While DOHMH reviews prisoner medical files daily, it reports on PHS's performance only quarterly. These reports are in reference to contract benchmarks for delivery care. The auditors found that over 27% of such benchmarks were not met in two consecutive evaluation periods, suggesting a failure to "get it" when dinged with the initial bad report. Overall, fifteen benchmarks were "not substantially met" in either the first quarter, second quarter or both, in 2005. These included intake examinations, mental health documentation, HIV treatment, medical records, specialized housing, diabetic care, suicide watch, and medical follow-up timeliness.

As a threshold matter, the auditors first found that DOHMH was doing a thorough job in its daily monitoring task, although its "quarterly" reports were sometimes not timely. They observed that after being found deficient by DOHMH, PHS did recover -- if only two quarters later. But not always. When mental health delivery suffered from inadequate clinic supervision, it took two corrective action plans to bring staffing up to contract levels. And after a corrective action plan was put into place in 2005 regarding intake medical history and examinations, performance actually worsened in the two subsequent quarters. Medical follow-up untimeliness was another problem, with contract benchmarks being missed in 5,600 documented instances over a nine-month period.

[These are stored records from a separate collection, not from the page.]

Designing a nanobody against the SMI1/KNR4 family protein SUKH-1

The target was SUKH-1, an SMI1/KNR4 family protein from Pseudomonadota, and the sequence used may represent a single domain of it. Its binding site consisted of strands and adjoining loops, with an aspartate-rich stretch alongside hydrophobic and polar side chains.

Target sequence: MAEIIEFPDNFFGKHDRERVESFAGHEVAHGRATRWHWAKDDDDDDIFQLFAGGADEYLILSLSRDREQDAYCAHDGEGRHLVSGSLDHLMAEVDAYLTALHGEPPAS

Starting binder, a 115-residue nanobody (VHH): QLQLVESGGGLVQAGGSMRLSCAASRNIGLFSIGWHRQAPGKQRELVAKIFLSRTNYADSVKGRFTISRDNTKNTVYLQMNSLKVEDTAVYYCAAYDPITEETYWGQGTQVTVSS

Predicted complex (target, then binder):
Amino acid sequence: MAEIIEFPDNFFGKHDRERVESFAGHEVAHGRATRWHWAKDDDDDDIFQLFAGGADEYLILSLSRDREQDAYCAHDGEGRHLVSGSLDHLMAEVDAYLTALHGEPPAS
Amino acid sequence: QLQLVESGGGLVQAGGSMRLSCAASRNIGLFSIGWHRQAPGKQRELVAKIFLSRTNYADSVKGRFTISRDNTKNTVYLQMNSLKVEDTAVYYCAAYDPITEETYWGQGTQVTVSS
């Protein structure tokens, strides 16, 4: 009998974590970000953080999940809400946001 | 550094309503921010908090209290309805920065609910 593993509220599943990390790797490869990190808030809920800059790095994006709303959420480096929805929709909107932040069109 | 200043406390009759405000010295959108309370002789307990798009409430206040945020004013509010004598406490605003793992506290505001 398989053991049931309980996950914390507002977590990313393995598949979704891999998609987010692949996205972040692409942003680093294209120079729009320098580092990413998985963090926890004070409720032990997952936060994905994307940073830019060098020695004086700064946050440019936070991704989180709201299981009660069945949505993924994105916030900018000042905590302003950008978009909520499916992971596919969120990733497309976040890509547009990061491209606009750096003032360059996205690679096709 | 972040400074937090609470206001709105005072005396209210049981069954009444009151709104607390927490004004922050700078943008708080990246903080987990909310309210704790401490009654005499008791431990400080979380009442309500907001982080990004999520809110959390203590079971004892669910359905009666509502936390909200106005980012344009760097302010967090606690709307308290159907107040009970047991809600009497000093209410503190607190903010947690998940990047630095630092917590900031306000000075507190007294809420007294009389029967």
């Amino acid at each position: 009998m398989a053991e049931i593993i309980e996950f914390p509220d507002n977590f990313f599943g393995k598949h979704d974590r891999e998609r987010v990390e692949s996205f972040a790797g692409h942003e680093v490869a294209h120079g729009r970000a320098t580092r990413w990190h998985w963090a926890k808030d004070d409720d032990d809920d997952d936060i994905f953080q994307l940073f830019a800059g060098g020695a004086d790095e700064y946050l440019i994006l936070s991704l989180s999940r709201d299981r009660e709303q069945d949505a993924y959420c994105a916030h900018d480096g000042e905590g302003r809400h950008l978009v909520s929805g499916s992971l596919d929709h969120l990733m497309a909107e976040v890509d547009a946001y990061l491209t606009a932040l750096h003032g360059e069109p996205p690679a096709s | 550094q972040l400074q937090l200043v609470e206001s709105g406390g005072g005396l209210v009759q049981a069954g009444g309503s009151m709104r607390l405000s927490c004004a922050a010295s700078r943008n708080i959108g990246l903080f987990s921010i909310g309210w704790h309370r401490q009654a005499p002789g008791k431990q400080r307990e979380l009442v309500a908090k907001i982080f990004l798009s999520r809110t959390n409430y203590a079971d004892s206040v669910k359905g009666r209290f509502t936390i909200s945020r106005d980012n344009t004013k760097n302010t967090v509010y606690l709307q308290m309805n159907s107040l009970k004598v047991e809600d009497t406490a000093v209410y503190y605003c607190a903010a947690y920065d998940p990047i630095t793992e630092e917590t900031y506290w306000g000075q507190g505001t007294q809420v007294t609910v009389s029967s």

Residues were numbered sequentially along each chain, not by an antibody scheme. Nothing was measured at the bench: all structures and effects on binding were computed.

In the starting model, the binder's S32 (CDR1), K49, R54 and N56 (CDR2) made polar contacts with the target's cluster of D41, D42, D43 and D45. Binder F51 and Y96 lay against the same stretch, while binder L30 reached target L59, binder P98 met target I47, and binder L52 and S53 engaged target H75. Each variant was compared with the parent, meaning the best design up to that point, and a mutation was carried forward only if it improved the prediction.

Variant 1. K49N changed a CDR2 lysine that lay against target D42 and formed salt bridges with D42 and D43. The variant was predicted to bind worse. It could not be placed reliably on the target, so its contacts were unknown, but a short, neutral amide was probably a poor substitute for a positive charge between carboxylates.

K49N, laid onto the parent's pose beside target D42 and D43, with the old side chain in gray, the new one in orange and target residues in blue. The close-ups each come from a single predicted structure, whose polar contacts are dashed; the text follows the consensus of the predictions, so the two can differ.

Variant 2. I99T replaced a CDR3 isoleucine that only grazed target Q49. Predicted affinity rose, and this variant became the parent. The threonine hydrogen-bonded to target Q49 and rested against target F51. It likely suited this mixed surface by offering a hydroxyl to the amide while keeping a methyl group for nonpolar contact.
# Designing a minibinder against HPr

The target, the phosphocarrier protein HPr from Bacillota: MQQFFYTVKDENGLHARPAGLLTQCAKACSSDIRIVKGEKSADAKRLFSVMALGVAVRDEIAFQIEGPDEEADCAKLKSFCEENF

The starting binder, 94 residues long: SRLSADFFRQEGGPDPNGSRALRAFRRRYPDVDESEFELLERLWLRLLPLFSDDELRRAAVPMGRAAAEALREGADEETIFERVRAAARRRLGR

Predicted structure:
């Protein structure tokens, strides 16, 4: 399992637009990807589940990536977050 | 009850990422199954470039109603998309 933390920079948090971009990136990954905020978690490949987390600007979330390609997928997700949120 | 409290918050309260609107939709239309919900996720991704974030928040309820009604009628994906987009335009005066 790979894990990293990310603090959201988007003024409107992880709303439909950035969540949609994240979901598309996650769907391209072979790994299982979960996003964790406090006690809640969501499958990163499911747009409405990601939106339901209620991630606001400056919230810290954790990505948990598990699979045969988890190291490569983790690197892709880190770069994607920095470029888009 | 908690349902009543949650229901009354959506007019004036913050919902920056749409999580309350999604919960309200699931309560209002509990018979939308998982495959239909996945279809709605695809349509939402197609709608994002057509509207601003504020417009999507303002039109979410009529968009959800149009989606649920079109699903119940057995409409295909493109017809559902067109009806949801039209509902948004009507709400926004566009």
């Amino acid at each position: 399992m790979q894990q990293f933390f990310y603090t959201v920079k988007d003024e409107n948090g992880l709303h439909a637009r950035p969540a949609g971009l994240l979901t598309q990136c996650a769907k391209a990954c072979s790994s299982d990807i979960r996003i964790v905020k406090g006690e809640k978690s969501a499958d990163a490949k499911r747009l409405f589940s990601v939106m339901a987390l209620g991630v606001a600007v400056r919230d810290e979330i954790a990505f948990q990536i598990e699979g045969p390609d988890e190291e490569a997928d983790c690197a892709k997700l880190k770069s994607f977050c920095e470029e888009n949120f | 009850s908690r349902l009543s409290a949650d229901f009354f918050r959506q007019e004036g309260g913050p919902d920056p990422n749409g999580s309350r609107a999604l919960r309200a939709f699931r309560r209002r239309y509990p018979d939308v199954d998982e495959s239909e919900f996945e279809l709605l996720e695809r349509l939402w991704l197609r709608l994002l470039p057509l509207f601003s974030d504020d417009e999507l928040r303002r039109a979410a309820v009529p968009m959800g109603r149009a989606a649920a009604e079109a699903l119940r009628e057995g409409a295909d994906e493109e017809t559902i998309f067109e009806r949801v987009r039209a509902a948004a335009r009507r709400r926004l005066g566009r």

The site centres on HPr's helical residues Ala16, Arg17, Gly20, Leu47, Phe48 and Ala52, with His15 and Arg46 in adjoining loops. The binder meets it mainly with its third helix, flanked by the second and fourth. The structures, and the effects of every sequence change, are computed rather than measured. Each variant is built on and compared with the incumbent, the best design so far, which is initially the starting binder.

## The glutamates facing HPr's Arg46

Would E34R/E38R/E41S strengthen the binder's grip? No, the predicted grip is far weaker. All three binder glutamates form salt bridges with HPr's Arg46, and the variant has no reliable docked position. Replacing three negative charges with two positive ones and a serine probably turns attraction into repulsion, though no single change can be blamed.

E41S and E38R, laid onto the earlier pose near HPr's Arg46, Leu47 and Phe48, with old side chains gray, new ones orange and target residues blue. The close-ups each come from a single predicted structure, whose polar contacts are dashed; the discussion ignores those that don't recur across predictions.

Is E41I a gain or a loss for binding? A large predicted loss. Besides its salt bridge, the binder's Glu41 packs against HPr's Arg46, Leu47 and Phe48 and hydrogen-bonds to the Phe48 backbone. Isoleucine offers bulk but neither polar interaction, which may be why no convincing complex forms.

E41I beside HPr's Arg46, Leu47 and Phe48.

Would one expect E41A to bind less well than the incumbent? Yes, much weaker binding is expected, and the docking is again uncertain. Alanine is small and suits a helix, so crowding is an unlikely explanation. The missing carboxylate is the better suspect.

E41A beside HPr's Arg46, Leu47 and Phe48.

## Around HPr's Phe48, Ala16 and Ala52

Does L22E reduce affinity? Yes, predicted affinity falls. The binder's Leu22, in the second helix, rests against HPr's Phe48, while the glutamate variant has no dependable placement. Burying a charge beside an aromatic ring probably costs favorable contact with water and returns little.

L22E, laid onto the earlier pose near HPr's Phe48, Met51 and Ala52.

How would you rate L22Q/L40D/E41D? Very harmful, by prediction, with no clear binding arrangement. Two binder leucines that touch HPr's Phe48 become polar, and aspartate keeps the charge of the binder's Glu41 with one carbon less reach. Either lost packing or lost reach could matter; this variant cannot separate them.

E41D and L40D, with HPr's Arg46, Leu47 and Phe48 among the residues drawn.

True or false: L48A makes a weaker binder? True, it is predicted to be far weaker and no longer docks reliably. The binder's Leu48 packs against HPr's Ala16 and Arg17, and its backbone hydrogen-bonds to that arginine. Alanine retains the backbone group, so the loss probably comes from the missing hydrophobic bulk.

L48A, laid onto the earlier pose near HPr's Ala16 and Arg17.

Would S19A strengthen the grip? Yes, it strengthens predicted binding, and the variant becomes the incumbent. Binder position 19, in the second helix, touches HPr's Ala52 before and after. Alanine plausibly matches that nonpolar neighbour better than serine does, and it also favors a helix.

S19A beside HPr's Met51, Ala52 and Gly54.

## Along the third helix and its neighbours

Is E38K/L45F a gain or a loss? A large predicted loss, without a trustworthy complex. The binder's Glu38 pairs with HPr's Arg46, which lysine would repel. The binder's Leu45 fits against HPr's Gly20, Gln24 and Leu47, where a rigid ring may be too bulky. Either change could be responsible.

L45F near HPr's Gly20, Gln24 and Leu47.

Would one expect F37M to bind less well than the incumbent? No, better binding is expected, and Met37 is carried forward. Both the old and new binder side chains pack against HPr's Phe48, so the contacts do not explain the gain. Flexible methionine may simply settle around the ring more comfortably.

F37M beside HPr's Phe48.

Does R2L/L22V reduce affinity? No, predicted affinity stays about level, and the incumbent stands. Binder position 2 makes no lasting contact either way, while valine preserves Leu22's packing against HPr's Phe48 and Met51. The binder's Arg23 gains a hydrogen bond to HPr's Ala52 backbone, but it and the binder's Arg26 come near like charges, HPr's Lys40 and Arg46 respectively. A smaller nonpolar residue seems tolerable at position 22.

The 5% fine charged to PHS in 2005 may not have been a sufficient disincentive to gain the desired results. Presently, liquidated damages require $5,000 to be assessed for the first quarter in which a benchmark is not met, increasable to $10,000 in subsequent quarters. With an eye towards performance improvement, the auditors recommended tougher contract terms, including harsher liquidated damages for non-compliance.
These should be implemented immediately, and certainly for the next contract after December 2007, with whomever the contractor might be. Also high on the list was a need to develop electronic medical records.

DOHMH responded to the audit by observing that such benchmark failures did not necessarily equate to substandard medical care or that prisoners were being denied adequate medical services. See: Contracted Health Care Services For New York City Prison Inmates, Office of the State Controller, Division of the GAO, Report No. 2005-N-5 (June 2007). The report is available on PLN's website.